顾江年这虚晃一招看似什么也没干,可却什么都干了个干净。
不过是亲手杀人跟借刀杀人的区别。
“慕晚跟姜薇呢?”此时,老爷子还在想着将这二人推出去挡枪,用她们二人来力挽狂澜。
何其歹毒。
“姜副总不知所踪,联系不上,姜经理昨日从梦溪园出去时出了车祸,此时,”后面的话,不说也罢。
“不知所踪?”
“是,不知所踪。”
这日下午,姜慕晚出了趟门,去了姜薇住所。
且出门之前,兰英死活拦着不让走,好说歹说无用,就姜慕晚这般能说的人,差点磨破了嘴皮子,最终无奈,还得求救与顾江年。
顾江年在那侧,冷嗤了声,赏给了她六个字:“自作孽,不可活。”
她去时,姜薇正在家,开门见姜慕晚站在玄关处,稍有些错愕。
“姑姑不准备请我进去?”姜慕晚轻轻开口,浅笑询问。
“阿姨!”姜薇愣了片刻,而后伸手掩了掩门,将人半挡在门外,回眸、对家里的女佣道:“去把我房间阳台上的花儿收拾一下。”

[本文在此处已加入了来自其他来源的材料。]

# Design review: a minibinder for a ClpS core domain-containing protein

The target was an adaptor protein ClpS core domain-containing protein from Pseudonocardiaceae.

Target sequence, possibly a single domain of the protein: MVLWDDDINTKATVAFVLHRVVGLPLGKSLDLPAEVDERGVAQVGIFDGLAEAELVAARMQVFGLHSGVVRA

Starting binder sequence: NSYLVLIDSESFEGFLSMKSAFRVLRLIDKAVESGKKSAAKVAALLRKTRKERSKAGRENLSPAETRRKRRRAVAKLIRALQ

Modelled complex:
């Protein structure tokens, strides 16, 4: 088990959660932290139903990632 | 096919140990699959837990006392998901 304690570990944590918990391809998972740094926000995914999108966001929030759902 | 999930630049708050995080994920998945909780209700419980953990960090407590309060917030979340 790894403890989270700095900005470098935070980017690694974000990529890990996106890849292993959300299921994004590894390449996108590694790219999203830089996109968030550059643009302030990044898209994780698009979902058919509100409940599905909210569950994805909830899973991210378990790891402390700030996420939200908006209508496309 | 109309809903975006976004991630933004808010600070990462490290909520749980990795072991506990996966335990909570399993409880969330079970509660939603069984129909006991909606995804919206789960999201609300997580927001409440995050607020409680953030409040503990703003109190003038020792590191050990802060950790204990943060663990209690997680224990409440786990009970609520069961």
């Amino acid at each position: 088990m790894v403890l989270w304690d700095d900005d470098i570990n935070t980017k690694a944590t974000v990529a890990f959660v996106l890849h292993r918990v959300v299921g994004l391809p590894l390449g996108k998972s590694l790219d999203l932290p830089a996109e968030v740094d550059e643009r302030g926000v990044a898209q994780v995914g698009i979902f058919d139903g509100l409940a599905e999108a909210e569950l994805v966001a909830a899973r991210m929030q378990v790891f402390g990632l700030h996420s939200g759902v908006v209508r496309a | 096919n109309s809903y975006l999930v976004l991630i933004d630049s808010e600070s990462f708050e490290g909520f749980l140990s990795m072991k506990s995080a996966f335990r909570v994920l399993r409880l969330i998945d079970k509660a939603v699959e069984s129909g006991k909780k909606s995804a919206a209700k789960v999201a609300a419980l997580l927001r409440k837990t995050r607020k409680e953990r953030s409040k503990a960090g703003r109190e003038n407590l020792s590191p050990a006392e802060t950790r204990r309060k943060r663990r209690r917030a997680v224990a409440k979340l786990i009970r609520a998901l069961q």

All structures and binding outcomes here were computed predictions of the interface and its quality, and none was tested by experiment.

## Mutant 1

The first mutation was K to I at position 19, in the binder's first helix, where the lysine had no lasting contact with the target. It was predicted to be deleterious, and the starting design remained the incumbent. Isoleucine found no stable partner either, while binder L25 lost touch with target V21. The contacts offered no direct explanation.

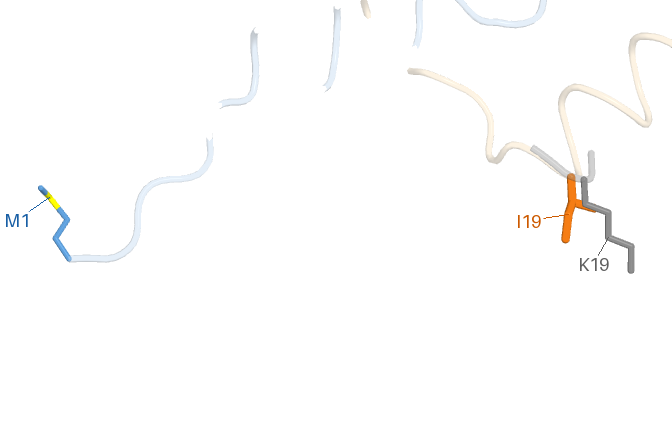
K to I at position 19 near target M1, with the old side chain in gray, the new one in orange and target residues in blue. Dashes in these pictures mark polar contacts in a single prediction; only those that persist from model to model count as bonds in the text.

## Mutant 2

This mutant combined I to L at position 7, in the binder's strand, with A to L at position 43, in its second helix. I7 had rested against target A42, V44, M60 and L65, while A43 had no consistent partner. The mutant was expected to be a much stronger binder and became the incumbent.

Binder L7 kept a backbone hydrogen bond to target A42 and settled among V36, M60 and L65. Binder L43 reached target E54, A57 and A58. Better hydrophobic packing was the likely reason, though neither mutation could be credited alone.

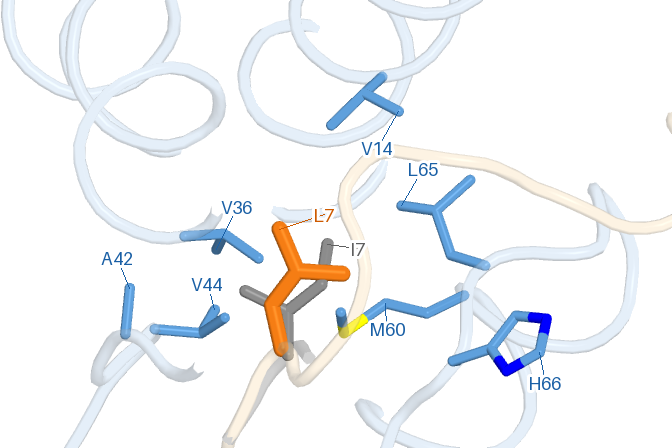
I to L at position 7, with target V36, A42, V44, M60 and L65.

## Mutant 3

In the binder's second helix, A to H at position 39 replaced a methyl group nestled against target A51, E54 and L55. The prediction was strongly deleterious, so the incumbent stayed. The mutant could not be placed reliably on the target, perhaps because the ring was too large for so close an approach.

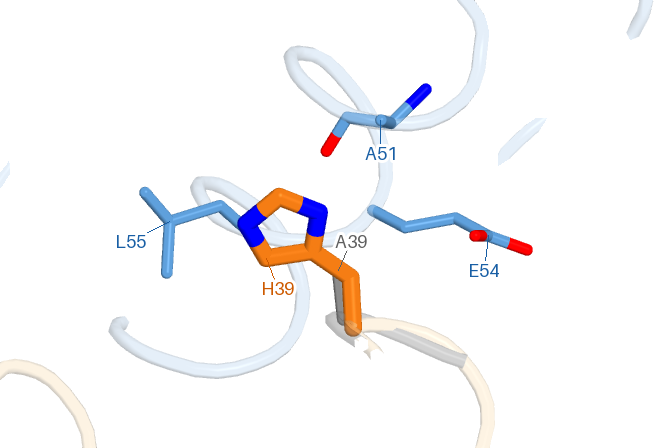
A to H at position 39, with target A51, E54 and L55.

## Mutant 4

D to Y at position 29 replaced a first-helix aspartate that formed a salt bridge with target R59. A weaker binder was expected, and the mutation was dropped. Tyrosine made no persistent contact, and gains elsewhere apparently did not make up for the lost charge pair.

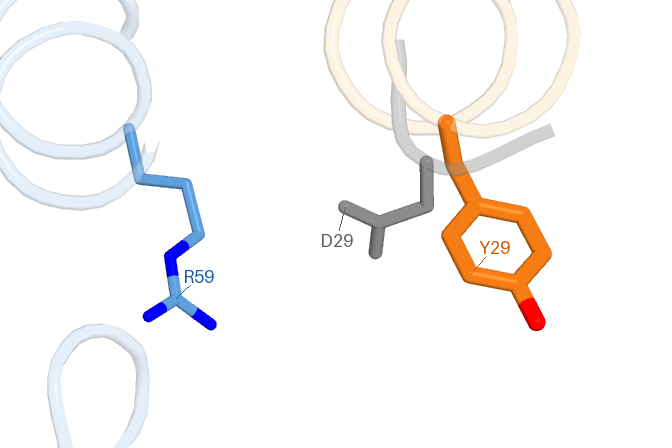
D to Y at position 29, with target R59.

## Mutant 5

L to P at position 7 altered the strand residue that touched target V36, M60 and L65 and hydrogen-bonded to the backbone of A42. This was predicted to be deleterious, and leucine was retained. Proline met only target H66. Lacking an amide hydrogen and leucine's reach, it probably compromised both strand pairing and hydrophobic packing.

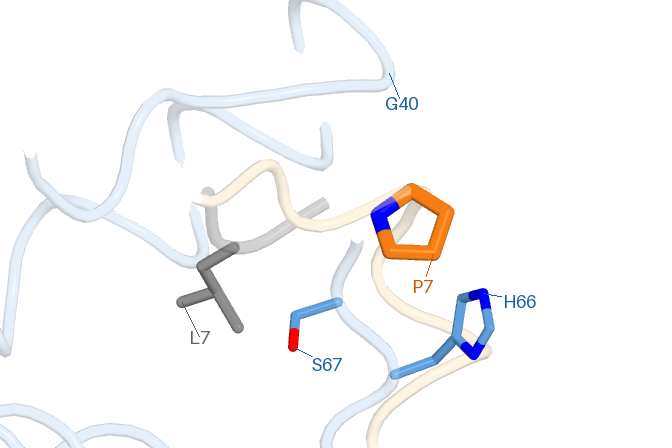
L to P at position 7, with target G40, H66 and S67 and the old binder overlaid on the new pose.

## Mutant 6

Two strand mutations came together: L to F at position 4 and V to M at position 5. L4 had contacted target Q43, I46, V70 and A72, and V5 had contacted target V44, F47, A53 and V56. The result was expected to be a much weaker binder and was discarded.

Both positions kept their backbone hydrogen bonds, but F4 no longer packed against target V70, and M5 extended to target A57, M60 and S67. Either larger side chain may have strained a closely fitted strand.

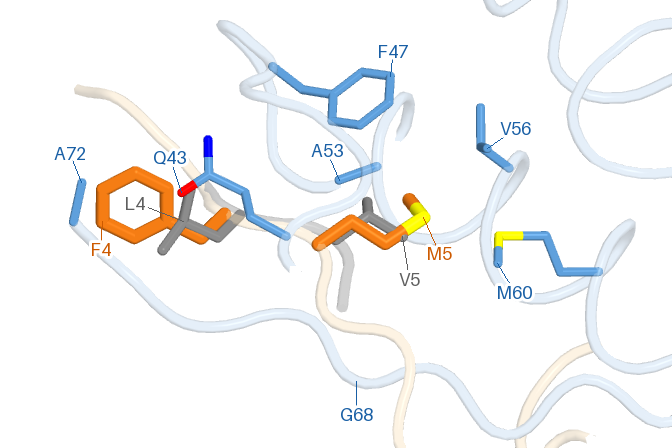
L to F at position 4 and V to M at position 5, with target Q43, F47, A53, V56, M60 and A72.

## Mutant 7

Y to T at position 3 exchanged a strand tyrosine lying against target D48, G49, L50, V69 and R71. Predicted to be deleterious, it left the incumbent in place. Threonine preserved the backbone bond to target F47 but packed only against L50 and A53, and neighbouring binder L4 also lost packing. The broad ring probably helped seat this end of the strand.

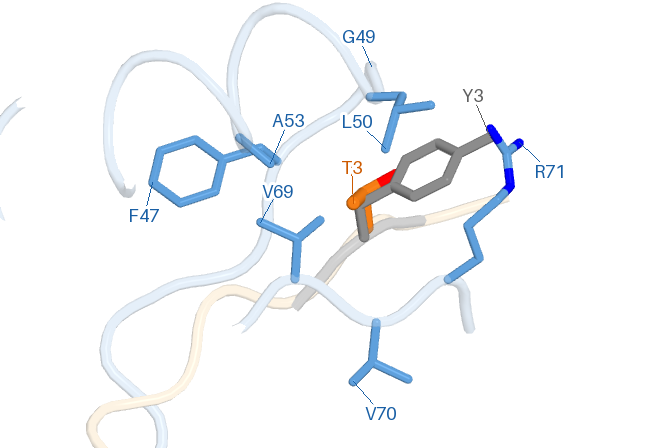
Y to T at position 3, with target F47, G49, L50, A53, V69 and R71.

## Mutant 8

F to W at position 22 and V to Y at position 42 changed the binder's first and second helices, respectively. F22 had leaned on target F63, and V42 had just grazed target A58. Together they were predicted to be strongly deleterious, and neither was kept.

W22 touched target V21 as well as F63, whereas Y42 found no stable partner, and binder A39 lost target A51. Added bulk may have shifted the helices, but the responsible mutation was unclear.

她刻意支开佣人,想必这其中有何隐情,姜慕晚大抵知晓,及其配合她似的往旁边侧了侧。
须臾,大门打开,姜薇侧开身子道:“进来吧!”
“姜家的人?”姜慕晚进屋,轻飘飘的问了一句。
姜薇嗯了声,算是回应。
“姑姑是准备留着这人过年吗?”她轻飘飘且不屑的话语从嗓子间冒出来,带着短短的嘲讽之意。
姜薇浅笑了声:“以前有这个想法,现在没了。”
说着将人往书房带,且问道:“喝点什么?”
“不是毒药就成。”
她与姜薇之间虽说是亲人,可彼此之间多有防范,若非年幼时分遭遇相同,此时又怎会坐在一起?又怎会携手作战?
人生长路漫漫,她们只是在及其短暂的光阴里握手言和罢了。
谁知晓,这一阵儿过去之后,她们是敌还是友。
闻言,姜薇步伐一顿,转身回眸望向坐在沙发上的姜慕晚,话语间带着几分无奈:“我这什么都有,就是没有毒药,可能要让你失望了。”
姜慕晚坐在姜薇书房里,视线缓缓的将屋子扫了一圈,落在书桌后的相框上,一家三口,女子笑容温软,男人温文尔雅,女孩儿天真烂漫。
就如此一家三口,怎么看怎么都是一个温馨家庭。
可现如今这个温馨家庭里,只有姜薇一人留在国内。
孤身一人,守着这诺大的空房子熬这漫漫长夜与无数个白昼。
孤身一人在华众作战,且还要冒着被老爷子送出去挡灾的风险。
“你爱你丈夫吗?”
姜薇端着茶进来,便见姜慕晚站在那张全家福照片前,及其温淡的问出了这话,一个未婚的女孩子问出这话时,却有种已婚的沧桑感。